Ao acompanhar a relatora, Fachin destacou que ‘não há transparência quando não se explicita os critérios objetivos da eleição de prioridade’. Já Barroso ressaltou que o esquema montado pelo governo Jair Bolsonaro gerou ‘desiquilíbrio imenso à separação de poderes’.
O ministro Luiz Fux chegou a dizer que é possível sintetizar o voto com uma única frase: “Com dinheiro publico o segredo não é a alma do negócio”. Cármen Lúcia chegou a afirmar que o Brasil é uma república e ‘não uma entidade estatal com o nome segredo. “As coisas do estado do povo tem que ser de conhecimento do povo”, ressaltou.
Na ala favorável à manutenção do orçamento secreto há diferentes gradações sobre o nível de transparência que deve ser adotado. Os ministros André Mendonça e Kassio Nunes Marques, por exemplo, não veem conflito algum entre o dispositivo e a Constituição. Exigem apenas que os recursos sejam divididos de forma isonômica entre os parlamentares, com a divulgação dos nomes dos padrinhos das emendas.
O ministro Dias Toffoli, por sua vez, cobrou divisão proporcional das verbas e alinhamento às prioridades do governo. Segundo seu voto, as emendas devem ser alocadas somente seguindo uma relação de programas estratégicos e projetos prioritários – lista a ser definida pelo Executivo. Além disso, para Toffoli, deve haver um limite de valores repassados a cada município e os pagamentos devem ter um ‘papel integrante no planejamento nacional’.
Já Alexandre de Moraes defendeu a adoção de uma solução “intermediária”, que equipara as emendas utilizadas no orçamento secreto àquelas individuais, o que, na prática, esvazia o poder de seus operadores sobre a distribuição dos recursos. O magistrado propôs que o Congresso tenha de publicizar os destinos e objetivos das emendas. Além disso, quer que os valores sejam distribuídos entre os parlamentares seguindo regras de proporcionalidade.
Relação entre Poderes
Para o professor de direito constitucional da Fundação Getúlio Vargas (FGV-Rio) Wallace Corbo o resultado do julgamento sobre o orçamento secreto pode sinalizar o início de uma autocontenção dos poderes do Supremo em relação ao Executivo, mas não necessariamente indica um alinhamento entre a Corte e o Palácio do Planalto.
“É prematuro dizer que esse julgamento revela uma aliança entre o Supremo e o Lula, porque este tema veio muito mais em resposta ao governo Bolsonaro, e ao próprio Arthur Lira, do que em resposta ao governo eleito”, argumentou. “O Supremo pré-crise não travava as pautas do governo.
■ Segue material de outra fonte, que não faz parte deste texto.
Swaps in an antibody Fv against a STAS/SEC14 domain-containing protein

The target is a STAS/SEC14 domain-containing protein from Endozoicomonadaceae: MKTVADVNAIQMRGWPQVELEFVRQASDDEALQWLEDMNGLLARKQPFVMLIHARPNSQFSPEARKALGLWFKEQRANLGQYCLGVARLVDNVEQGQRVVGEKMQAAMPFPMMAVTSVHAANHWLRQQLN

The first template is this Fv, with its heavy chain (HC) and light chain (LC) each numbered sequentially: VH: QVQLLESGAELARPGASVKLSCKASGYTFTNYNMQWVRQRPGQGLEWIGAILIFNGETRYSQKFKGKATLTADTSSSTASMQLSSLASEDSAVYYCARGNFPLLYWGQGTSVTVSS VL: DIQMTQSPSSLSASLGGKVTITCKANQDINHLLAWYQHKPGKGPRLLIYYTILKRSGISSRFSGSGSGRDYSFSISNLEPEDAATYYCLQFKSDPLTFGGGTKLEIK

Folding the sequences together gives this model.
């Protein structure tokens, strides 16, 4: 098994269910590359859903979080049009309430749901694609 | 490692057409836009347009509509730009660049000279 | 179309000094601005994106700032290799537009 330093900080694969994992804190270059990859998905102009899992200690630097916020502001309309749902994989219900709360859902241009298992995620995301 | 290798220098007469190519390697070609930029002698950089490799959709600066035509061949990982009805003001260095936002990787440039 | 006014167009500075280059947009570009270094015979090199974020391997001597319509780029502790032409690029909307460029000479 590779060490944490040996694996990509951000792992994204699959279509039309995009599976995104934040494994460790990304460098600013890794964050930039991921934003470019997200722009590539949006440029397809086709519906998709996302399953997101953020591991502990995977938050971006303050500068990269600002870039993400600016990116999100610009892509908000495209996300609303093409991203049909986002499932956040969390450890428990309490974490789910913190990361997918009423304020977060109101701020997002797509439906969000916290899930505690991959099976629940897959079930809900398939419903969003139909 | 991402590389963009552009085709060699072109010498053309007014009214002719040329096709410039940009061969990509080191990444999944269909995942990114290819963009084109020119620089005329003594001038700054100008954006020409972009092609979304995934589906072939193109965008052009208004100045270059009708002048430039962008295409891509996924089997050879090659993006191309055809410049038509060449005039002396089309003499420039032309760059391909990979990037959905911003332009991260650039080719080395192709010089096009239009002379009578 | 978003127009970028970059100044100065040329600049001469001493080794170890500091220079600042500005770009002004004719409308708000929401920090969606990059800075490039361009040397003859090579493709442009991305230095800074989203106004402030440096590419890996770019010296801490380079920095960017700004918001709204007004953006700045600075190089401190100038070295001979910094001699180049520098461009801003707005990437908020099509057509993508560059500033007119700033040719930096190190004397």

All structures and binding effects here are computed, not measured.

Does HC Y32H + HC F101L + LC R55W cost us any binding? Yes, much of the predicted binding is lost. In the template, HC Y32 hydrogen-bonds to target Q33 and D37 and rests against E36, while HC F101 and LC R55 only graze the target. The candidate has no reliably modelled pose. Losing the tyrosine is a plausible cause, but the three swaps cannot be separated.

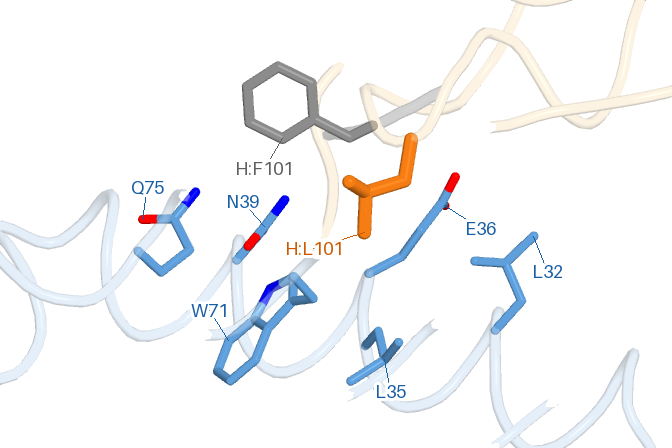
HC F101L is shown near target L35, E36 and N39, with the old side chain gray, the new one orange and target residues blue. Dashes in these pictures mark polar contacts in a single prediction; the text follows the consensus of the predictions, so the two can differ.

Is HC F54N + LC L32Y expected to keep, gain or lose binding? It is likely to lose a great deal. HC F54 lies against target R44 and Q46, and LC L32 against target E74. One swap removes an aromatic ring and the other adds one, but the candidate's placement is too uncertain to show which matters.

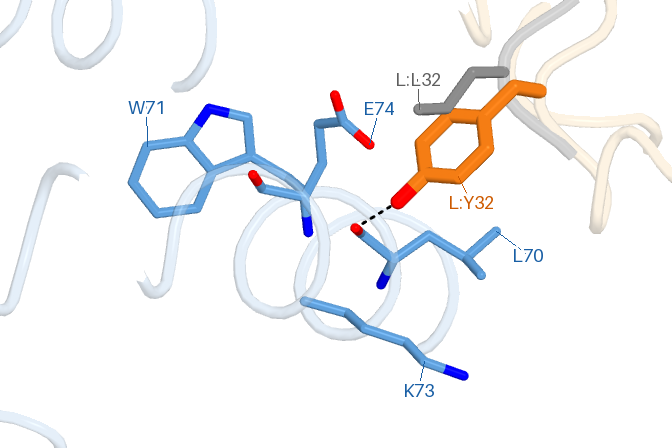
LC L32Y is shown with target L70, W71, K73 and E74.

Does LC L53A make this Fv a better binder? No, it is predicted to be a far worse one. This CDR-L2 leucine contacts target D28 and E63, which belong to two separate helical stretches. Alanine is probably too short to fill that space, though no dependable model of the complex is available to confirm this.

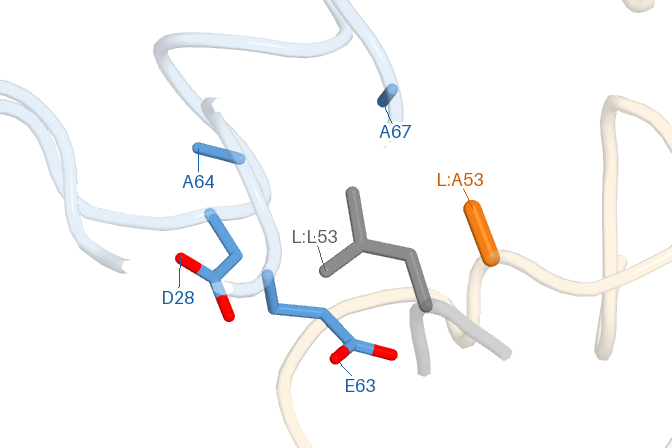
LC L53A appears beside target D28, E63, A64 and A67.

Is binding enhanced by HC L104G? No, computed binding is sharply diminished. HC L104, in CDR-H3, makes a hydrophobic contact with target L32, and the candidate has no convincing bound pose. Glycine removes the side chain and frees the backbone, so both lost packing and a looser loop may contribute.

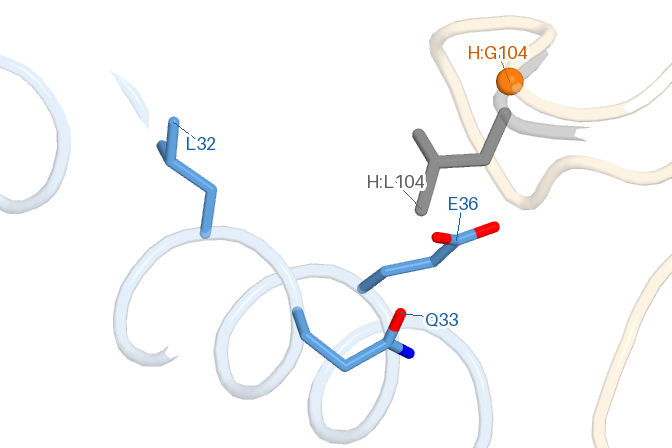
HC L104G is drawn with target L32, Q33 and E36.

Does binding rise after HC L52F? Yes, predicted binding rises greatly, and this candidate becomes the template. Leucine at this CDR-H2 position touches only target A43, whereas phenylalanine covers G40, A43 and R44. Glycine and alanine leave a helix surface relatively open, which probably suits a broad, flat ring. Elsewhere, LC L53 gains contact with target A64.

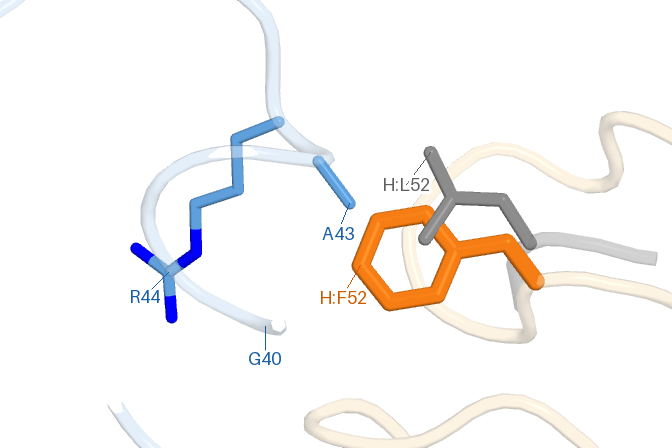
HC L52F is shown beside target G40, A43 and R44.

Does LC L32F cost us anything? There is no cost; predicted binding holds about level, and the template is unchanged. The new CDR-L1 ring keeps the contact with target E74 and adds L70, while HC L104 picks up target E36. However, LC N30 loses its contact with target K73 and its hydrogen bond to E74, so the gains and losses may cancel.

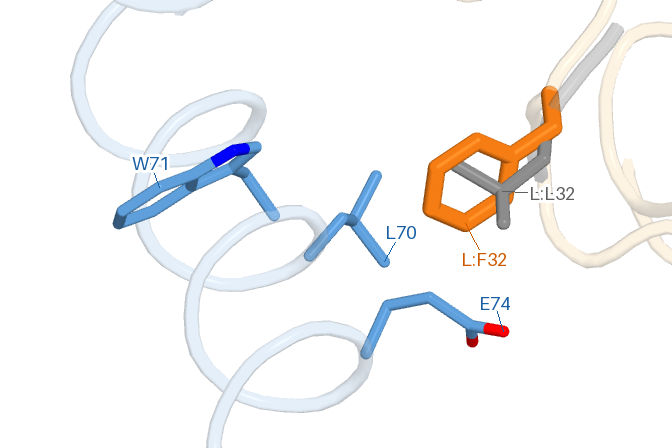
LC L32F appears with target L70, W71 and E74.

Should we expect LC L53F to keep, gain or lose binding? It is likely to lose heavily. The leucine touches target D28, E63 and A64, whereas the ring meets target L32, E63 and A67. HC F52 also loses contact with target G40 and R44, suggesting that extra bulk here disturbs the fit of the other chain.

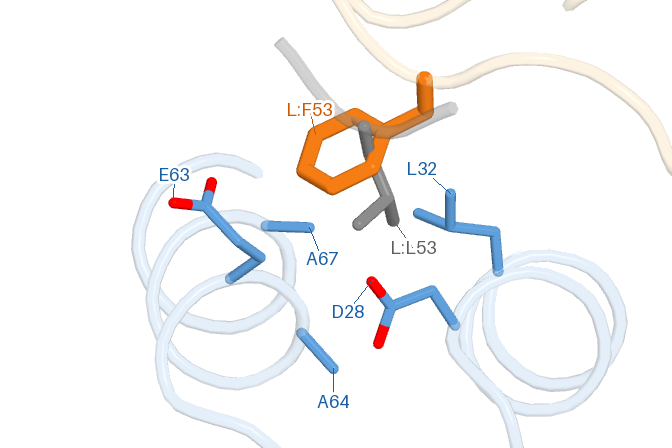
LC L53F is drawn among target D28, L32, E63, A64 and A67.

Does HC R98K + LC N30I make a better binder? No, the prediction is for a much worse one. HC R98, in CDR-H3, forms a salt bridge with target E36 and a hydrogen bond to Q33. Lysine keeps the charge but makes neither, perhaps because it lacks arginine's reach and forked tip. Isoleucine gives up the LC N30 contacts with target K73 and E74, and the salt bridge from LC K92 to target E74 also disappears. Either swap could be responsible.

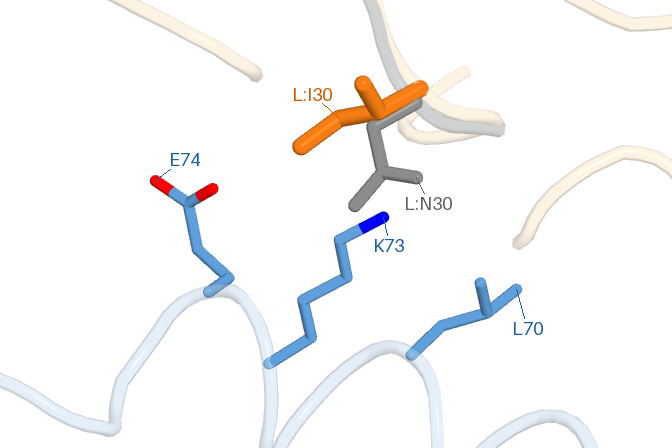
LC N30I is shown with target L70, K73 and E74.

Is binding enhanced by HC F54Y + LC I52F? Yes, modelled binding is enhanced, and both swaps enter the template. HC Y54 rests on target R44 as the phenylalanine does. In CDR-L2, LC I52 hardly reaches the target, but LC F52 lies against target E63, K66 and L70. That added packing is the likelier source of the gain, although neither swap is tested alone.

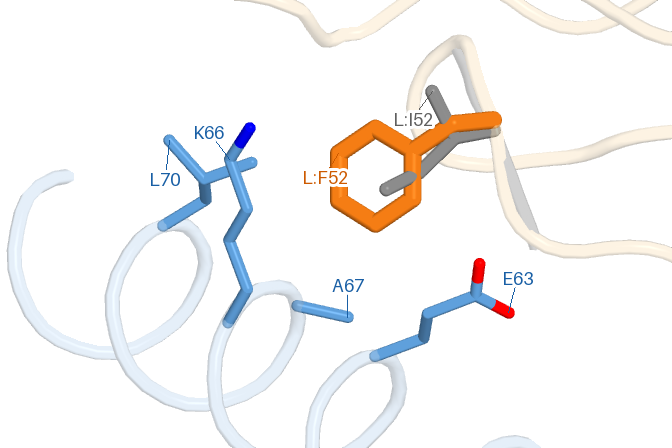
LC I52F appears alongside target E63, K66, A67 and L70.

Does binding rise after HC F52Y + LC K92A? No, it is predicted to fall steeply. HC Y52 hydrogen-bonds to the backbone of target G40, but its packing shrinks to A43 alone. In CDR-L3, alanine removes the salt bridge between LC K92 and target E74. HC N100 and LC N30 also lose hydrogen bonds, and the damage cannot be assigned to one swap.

Pode ser que o Supremo esteja começando a dar sinais de que não pretende mais ser uma pedra no sapato dos governantes que atuam nos limites da Constituição”, completou.
Ainda segundo Corbo, a posição do STF deixa “evidente” que, ao menos neste caso, houve alinhamento de uma ala da Corte com os interesses do futuro governo Lula. “Esse resultado pode indicar vitórias futuras a Lula, mas é difícil afirmar que essa maioria de seis ministros vai se manter para outros temas pelos próximos quatro anos”, afirmou
“Muito mais do que revelar uma aliança com o governo Lula, que pode vir a surgir, no sentido de alinhamento, essa votação é o desfecho de um capítulo em que o Supremo tentou se afirmar como uma instância republicana, que de alguma forma tenta impedir desvios”, completou.
O procurador Roberto Livianu, que preside o Instituto Não Aceito Corrupção (Inac), frisou que o projeto de resolução aprovado pelo Congresso era “insatisfatório” para coibir a captura do orçamento pela cúpula do Câmara e do Senado.
“Esse dispositivo criado pelo Congresso é absolutamente insatisfatório. É, na verdade, um disfarce porque nós continuamos com um orçamento secreto. Nós não podemos ter uma fatia gigantesca do bolo orçamentário entregue aos parlamentares. Não é essa a vontade do povo ou da Constituição. Isso que o Congresso fez é um atalho para tentar minimizar o orçamento secreto, o que não resolve a questão. É preciso desconcentrar o poder e desarmar essa armadilha que não tem sustentação numa República”, disse Livianu.